- _DATA SUPPLIED_:
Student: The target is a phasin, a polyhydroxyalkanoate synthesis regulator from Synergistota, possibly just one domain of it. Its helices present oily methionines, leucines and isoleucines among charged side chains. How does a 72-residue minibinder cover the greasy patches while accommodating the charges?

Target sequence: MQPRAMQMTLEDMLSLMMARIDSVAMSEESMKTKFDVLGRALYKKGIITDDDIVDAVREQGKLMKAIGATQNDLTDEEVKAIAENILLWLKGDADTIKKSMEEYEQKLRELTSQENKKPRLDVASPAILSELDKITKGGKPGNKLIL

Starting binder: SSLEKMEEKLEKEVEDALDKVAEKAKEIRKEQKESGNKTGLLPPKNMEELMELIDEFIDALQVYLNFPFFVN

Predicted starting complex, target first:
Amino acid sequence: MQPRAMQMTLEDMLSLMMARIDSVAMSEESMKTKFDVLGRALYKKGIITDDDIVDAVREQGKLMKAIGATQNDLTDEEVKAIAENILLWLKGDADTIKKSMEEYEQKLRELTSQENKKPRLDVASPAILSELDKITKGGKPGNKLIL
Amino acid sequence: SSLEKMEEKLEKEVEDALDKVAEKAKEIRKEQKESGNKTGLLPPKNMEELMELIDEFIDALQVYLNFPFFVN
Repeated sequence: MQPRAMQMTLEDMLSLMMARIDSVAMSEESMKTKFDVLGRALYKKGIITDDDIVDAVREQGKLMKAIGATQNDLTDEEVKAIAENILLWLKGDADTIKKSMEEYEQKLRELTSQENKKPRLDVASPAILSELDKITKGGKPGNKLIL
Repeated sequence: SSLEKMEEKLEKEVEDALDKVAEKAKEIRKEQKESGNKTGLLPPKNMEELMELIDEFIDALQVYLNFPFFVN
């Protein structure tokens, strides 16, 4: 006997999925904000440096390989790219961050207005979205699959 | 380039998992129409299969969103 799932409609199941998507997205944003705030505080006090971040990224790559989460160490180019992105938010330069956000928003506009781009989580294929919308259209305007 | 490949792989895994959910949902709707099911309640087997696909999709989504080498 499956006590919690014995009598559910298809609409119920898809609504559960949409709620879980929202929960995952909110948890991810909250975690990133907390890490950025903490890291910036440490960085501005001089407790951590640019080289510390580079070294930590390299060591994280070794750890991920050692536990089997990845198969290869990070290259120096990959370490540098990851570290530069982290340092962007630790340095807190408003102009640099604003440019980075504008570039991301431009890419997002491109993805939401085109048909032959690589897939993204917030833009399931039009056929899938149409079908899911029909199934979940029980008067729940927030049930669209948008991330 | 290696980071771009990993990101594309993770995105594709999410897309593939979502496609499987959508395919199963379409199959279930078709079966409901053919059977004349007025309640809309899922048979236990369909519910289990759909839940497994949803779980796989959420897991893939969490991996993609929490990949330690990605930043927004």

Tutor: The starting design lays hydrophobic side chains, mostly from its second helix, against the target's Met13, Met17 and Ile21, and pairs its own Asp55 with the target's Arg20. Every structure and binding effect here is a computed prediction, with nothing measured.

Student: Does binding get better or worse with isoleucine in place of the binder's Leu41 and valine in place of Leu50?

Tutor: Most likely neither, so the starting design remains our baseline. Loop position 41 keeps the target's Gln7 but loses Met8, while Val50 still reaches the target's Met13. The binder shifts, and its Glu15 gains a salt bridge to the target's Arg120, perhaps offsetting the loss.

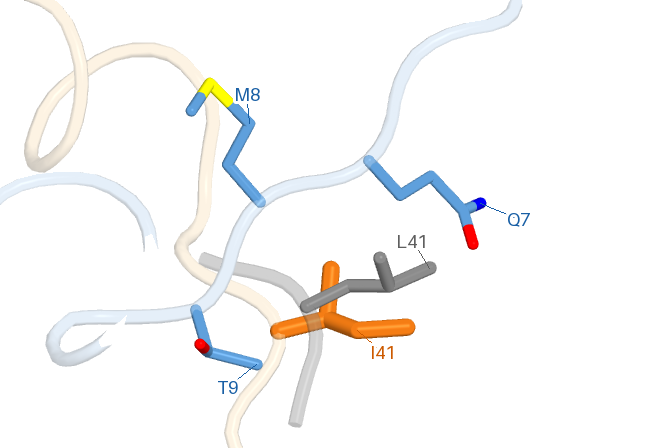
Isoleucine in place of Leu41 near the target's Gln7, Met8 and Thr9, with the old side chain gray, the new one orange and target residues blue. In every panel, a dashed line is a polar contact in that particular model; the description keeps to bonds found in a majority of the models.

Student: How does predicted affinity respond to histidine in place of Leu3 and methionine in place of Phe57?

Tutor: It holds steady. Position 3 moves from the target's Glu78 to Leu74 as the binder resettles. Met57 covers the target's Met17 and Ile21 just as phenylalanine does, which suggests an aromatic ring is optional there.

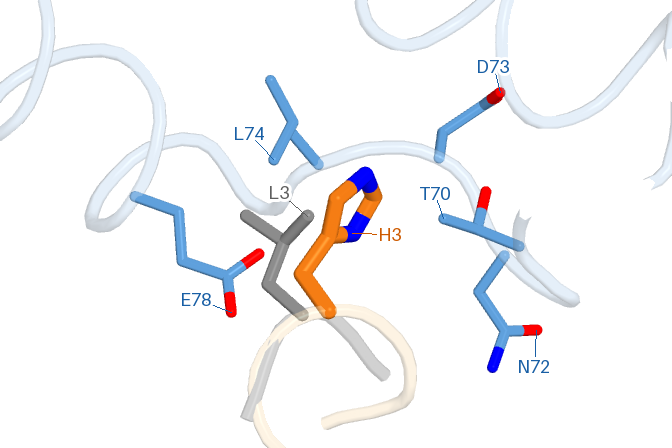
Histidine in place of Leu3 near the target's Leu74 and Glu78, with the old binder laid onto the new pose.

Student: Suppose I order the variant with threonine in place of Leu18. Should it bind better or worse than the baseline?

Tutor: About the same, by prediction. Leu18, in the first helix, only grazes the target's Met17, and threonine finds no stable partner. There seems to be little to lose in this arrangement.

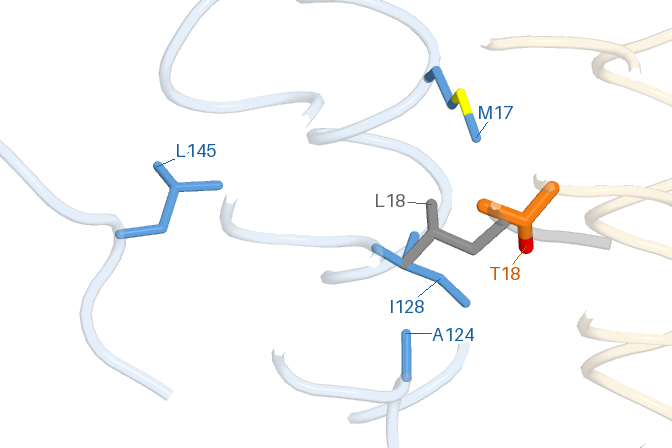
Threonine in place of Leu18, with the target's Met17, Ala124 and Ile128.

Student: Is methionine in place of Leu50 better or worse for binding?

- _WORK TASK_: Go through the listing above and copy each line where the string "while" appears.

- _EXERCISE OUTPUT_:
Student: The target is a phasin, a polyhydroxyalkanoate synthesis regulator from Synergistota, possibly just one domain of it. Its helices present oily methionines, leucines and isoleucines among charged side chains. How does a 72-residue minibinder cover the greasy patches while accommodating the charges?
Tutor: Most likely neither, so the starting design remains our baseline. Loop position 41 keeps the target's Gln7 but loses Met8, while Val50 still reaches the target's Met13. The binder shifts, and its Glu15 gains a salt bridge to the target's Arg120, perhaps offsetting the loss.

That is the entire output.